The Good News Told in Acts – 7

Acts 17:16-33
Ancient Agora (marketplace) in Athens

Speaker:  Paul

Audience: A Greek council that included Philosophers (Epicurean and Stoic). The council was called the Areopagus because its original meeting place was on the hill of the Greek god Ares. The council was a prestigious group that had jurisdiction in matters of morals and religion.

Occasion: After debating with some philosophers in the marketplace in Athens, Paul was invited to a meeting of this council so they could hear more about his views. In New Testament times the council only met on “Mars Hill” (cf. KJV, Mars was the Roman counterpart of Ares) when investigating homicides. Otherwise, they met in the market place, and so this is probably where Paul preached this message.

Result: Some sneered, some wanted to hear more, and some believed and became followers of Paul (who followed Christ).

Once again God opened the door for his people to speak by having the Greek philosophers invite him to a meeting of their council to share his views. As we have also seen previously, however, Paul was showing initiative by going to the synagogue, where he knew would be invited to speak, and by going to the marketplace and talking with those who happened to be there. It is worth noting that Luke describes the Athenians and foreigners who lived there as spending their time “doing nothing except talking about and listening to the latest ideas” (17:21). Personally, I wouldn’t think such people would be very open to the gospel, and sure enough a number of these people were not. Some were, however, and it shows the wisdom of “making the most of every opportunity” (Colossians 4:3-5), whether we think it will be fruitful or not.

Luke also gives us a summary of the message Paul was speaking in the synagogue and marketplace, namely, Jesus and the resurrection (17:18). The message that follows contains some other elements but Jesus and the resurrection is an apt summary. Luke says this is the good news (v. 18). If someone heard the good news you (would) speak to non-Christians, could it be summarized as “Jesus and the resurrection?” If not, perhaps we need to further hone the message we are telling others.

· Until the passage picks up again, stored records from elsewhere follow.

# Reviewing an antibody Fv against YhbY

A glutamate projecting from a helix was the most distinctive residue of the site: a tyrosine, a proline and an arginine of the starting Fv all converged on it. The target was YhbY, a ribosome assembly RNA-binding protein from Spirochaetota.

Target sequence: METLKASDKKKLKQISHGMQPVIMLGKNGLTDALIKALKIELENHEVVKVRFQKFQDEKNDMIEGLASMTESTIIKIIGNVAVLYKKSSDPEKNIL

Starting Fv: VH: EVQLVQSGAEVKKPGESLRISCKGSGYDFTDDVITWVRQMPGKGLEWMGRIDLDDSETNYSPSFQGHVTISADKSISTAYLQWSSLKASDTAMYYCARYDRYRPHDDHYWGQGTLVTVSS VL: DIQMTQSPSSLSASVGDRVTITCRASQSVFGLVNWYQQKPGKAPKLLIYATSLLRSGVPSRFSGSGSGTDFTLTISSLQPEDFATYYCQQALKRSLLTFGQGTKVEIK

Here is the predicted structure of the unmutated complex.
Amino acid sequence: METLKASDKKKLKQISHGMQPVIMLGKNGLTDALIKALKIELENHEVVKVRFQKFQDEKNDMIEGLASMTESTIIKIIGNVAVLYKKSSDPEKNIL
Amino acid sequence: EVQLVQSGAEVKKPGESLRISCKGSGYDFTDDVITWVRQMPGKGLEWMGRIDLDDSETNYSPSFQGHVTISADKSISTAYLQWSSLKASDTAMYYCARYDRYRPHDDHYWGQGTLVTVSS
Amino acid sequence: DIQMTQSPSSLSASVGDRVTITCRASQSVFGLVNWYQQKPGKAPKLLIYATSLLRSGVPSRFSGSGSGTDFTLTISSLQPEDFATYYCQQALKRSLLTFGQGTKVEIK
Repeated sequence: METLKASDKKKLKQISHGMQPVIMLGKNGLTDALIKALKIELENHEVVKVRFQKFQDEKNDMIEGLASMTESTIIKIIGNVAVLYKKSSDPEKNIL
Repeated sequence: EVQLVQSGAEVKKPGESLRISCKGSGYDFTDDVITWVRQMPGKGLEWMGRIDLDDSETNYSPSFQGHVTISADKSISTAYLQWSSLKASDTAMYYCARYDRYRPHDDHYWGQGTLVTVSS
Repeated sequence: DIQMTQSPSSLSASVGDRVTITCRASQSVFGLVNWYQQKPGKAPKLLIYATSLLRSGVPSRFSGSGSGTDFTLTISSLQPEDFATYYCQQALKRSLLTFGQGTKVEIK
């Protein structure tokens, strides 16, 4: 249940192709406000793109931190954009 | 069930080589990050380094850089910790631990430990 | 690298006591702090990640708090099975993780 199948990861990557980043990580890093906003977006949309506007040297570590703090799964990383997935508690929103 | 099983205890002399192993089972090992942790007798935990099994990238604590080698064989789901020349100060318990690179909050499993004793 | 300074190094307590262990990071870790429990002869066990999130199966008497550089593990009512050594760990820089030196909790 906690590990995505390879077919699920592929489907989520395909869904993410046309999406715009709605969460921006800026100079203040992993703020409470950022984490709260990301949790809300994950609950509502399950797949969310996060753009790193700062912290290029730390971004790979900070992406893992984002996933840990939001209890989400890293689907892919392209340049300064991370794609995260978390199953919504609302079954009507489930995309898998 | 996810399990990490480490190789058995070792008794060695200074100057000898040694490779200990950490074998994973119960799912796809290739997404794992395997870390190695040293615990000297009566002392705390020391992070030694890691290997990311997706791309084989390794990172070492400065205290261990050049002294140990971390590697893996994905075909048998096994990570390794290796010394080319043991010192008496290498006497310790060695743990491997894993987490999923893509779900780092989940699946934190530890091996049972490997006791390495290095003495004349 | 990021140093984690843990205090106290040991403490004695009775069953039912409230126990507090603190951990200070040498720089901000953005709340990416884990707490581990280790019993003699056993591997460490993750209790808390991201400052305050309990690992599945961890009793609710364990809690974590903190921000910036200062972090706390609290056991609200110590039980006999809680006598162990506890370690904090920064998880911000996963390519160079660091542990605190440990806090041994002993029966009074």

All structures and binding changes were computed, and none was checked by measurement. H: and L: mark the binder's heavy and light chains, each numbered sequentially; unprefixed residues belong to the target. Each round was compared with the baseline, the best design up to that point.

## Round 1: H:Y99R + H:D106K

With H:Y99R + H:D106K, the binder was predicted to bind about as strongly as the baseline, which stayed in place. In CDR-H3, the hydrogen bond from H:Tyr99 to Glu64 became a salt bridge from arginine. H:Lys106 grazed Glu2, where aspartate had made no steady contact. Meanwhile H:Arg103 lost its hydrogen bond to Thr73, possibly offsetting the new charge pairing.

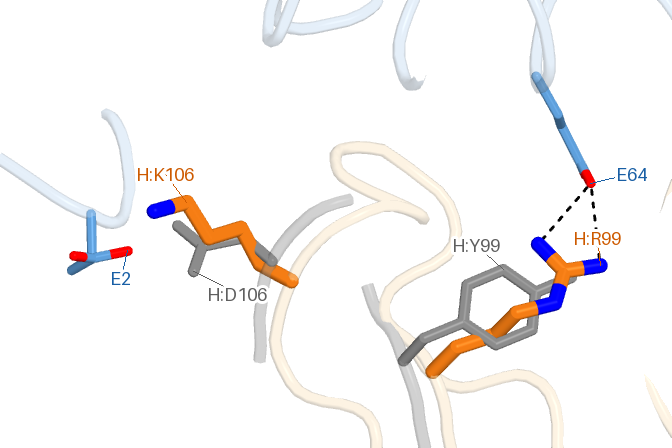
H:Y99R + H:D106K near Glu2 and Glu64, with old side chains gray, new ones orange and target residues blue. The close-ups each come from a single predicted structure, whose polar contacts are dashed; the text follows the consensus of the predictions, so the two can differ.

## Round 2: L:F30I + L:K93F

As we have noticed in other messages, the speaker (Paul in this case) begins with some words about the occasion. He comments on how religious his audience was and calls attention to an altar “to an unknown god.” Paul then says he is going to tell them about that God. The existence of this inscription seems to imply that they had a sense they were missing something or that their many gods were still leaving them unsatisfied.

The bulk of Paul’s message on this occasion is about the true nature and work of God (17:24-29). The messages we’ve read that were addressed to Jewish audiences did not make this particular point, although all of them speak of God’s work, and the message in chapter 13 describes a significant amount of it. An audience of Gentiles who believed in many gods, however, would need to hear more about the One true and living God. Paul describes the nature of God in Acts 14:14-18, as well, and again it is a Gentile audience. I did not include that passage in this series of posts because it does not contain anything about Jesus, who is so central to the gospel. Taken together, however, Acts 14 and 17 suggest that telling people about God is the right beginning place, if they don’t believe in him or have grossly distorted ideas about him. These two Scripture passages are also an important source for clarifying just what it is we should tell those who have mistaken ideas about God.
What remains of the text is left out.